PROBLEM DESCRIPTION: In the entries below, how many lines contain "packing"? Answer with the number and nothing else.

*** Opening SUPPLIED DATA ***

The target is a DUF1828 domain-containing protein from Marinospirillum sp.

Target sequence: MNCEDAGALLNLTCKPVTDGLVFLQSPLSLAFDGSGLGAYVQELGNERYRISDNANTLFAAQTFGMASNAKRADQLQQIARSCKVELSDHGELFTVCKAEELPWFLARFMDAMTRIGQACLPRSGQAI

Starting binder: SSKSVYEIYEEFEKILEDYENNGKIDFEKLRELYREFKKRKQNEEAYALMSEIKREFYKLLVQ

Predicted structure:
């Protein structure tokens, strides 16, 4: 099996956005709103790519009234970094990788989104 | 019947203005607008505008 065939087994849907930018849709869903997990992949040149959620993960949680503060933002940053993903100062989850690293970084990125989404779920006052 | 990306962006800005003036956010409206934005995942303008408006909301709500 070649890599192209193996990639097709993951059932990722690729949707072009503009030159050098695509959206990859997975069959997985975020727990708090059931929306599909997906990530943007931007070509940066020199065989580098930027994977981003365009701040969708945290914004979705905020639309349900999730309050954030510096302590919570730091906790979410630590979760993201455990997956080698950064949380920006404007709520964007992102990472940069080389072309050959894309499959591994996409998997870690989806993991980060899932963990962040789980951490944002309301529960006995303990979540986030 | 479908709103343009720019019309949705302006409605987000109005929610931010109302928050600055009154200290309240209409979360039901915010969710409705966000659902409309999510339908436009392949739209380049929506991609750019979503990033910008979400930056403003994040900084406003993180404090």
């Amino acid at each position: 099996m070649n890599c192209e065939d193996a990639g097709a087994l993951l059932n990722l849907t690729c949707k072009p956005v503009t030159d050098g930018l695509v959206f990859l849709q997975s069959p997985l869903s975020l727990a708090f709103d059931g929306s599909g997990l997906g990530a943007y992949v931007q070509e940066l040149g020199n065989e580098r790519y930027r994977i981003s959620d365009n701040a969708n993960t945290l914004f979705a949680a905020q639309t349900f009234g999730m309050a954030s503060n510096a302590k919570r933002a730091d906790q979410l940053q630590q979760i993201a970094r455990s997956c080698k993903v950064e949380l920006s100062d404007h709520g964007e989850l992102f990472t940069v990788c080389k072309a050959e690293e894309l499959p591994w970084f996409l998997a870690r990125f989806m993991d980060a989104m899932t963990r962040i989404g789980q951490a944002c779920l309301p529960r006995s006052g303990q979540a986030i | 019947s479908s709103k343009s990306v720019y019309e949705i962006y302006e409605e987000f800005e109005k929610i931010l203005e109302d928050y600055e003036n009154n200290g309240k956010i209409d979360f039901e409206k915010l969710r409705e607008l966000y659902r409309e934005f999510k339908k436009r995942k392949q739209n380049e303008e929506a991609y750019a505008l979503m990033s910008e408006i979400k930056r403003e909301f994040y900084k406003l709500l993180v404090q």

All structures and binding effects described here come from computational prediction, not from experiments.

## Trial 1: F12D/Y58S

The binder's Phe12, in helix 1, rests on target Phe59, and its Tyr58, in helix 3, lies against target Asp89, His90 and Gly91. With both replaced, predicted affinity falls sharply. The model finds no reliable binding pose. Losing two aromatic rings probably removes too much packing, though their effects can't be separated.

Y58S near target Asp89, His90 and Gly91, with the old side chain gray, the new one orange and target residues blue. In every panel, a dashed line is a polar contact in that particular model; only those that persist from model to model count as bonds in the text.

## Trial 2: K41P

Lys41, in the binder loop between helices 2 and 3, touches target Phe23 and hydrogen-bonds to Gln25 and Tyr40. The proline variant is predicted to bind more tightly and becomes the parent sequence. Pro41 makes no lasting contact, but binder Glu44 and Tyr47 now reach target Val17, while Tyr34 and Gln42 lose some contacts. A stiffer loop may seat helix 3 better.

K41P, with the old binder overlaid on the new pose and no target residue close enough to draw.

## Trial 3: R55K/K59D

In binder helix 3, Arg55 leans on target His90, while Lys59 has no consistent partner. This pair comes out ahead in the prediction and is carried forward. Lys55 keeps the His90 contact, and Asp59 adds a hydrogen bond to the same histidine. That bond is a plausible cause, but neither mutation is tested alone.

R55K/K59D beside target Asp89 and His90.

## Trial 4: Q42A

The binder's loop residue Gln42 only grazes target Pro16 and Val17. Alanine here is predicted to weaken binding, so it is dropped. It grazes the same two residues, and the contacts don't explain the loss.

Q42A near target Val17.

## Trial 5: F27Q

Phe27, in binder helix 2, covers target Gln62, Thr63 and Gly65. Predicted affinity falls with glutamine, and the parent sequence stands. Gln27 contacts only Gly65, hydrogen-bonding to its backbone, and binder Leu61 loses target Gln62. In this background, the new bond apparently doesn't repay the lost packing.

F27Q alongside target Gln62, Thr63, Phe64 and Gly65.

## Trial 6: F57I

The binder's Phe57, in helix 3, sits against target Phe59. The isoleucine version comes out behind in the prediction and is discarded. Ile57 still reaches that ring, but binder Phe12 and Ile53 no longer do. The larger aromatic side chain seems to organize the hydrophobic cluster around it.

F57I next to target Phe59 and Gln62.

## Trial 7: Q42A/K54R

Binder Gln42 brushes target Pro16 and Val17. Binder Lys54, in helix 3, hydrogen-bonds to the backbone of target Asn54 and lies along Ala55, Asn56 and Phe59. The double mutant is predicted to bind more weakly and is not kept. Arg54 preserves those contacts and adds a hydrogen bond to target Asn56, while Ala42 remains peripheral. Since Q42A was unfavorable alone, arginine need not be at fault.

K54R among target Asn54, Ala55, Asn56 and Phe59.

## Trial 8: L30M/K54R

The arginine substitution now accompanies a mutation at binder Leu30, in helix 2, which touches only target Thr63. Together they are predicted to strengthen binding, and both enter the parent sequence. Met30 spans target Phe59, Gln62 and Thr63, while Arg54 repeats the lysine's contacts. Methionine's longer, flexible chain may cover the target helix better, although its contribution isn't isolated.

*** Closing SUPPLIED DATA ***

TASK RESPONSE: 2